| TASK DETAILS |
Your answer is the lines from the one that has "Arg18Tyr near target" through the last line of the records below, retyped exactly and alone.

┄┄┄┄┄┄┄┄┄┄

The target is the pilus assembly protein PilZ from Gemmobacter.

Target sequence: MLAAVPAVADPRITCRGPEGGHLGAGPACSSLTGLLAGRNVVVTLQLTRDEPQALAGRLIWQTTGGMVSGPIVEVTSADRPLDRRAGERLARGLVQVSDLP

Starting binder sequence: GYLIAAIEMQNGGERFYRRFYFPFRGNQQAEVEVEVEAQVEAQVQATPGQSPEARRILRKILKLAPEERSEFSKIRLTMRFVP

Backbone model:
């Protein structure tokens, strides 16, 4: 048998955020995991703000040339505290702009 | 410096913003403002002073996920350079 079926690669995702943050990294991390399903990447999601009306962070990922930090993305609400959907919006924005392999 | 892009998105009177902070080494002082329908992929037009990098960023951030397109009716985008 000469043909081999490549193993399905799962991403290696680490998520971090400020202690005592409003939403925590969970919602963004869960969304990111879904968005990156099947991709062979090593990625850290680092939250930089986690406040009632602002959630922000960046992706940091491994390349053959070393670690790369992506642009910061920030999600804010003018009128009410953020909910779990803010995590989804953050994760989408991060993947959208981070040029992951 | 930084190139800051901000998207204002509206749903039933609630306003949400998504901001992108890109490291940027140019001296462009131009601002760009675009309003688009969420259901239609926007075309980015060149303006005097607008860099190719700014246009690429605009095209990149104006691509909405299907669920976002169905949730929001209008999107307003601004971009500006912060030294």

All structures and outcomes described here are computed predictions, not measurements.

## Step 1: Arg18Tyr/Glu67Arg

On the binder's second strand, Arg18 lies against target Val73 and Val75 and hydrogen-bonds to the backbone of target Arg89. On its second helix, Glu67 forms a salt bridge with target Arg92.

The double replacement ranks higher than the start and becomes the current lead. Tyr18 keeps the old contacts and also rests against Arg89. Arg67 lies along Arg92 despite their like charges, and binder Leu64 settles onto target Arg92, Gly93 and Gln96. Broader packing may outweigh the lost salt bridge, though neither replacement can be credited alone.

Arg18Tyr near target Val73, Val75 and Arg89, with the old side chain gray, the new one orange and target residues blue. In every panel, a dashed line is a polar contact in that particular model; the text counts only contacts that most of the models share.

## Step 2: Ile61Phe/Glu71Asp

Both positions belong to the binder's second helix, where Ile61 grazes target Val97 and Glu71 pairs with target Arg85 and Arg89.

┄┄┄┄┄┄┄┄┄┄

| WRITTEN SOLUTION |
Arg18Tyr near target Val73, Val75 and Arg89, with the old side chain gray, the new one orange and target residues blue. In every panel, a dashed line is a polar contact in that particular model; the text counts only contacts that most of the models share.

## Step 2: Ile61Phe/Glu71Asp

Both positions belong to the binder's second helix, where Ile61 grazes target Val97 and Glu71 pairs with target Arg85 and Arg89.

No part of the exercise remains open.